Question if the bottom of the petticoat is to show is it permitable to make it decorative? Add ribbon or some embroidery?
And for the closure can I use hook and eye?

ZipZip said...

Dear Lady D.,

The petticoat in this post was designed to be worn under a dress: it's an underpetticoat, in specific.

Now, you can use a similar technique to create a petticoat that is meant to be seen in the front of a robe. However, I have found that the straps tend to move a good bit, and start to show at the edges of the robe. Not so good. Therefore, I prefer to add small loops to the petticoat waistband, and then to attach small buttons to my stays, and to hang the petticoat from that. Under that petticoat, I wear another, underpetticoat. Whether this is totally accurate is up for debate, but I have had very poor results simply tying the petticoat up and and then pinning the waistband to the stays for more security.
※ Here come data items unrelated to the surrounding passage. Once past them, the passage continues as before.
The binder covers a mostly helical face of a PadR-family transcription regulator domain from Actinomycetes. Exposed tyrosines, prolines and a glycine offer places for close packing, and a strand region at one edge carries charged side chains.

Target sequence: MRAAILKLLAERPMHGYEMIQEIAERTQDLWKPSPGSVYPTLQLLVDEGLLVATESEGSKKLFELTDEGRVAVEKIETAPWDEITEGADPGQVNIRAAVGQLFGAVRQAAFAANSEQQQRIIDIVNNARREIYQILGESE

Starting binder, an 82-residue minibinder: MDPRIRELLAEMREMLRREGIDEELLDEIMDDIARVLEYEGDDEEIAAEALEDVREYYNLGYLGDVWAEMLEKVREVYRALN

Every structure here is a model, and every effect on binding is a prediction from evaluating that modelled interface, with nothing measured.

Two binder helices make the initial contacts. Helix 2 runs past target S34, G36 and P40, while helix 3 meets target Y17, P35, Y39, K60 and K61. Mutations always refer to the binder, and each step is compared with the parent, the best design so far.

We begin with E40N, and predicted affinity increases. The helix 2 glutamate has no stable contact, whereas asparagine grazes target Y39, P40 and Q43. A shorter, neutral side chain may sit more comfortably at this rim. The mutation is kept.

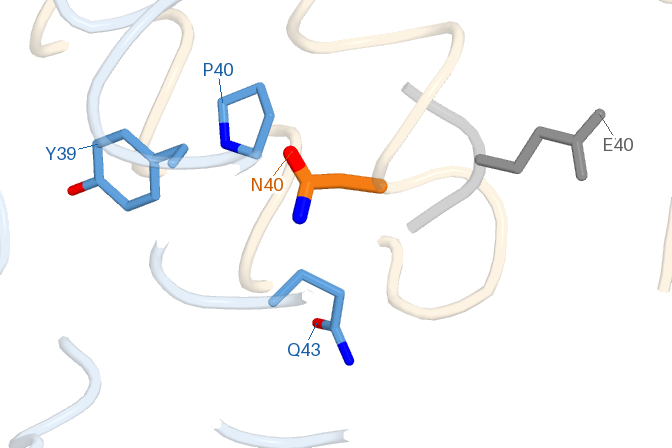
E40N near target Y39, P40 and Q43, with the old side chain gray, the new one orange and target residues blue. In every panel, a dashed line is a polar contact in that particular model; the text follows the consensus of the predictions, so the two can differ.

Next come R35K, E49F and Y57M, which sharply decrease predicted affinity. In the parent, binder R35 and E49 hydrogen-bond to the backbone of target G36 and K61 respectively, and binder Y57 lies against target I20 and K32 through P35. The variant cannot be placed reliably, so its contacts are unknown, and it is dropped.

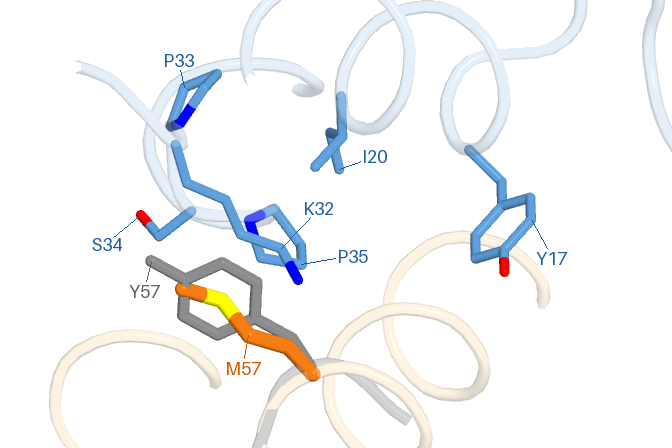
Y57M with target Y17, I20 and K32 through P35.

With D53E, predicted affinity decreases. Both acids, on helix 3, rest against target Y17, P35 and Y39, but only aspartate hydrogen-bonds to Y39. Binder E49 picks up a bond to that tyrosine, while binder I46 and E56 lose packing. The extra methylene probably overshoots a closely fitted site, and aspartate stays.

Yes, of course you can embellish an exterior petticoat. See for example the fashion plates in the fashion plates sources I have linked to online, or consult period paintings.

I do not use hooks and eyes to close them, but cotton or linen tapes, instead. That was typical.

For a really good treatment of making an exterior petticoat, see the 1770s petticoat tutorial on A Fashionable Frolick, or consult Costume Close Up. You will have to adjust the length and so on to fit the period, but other than that the method of making it is the same.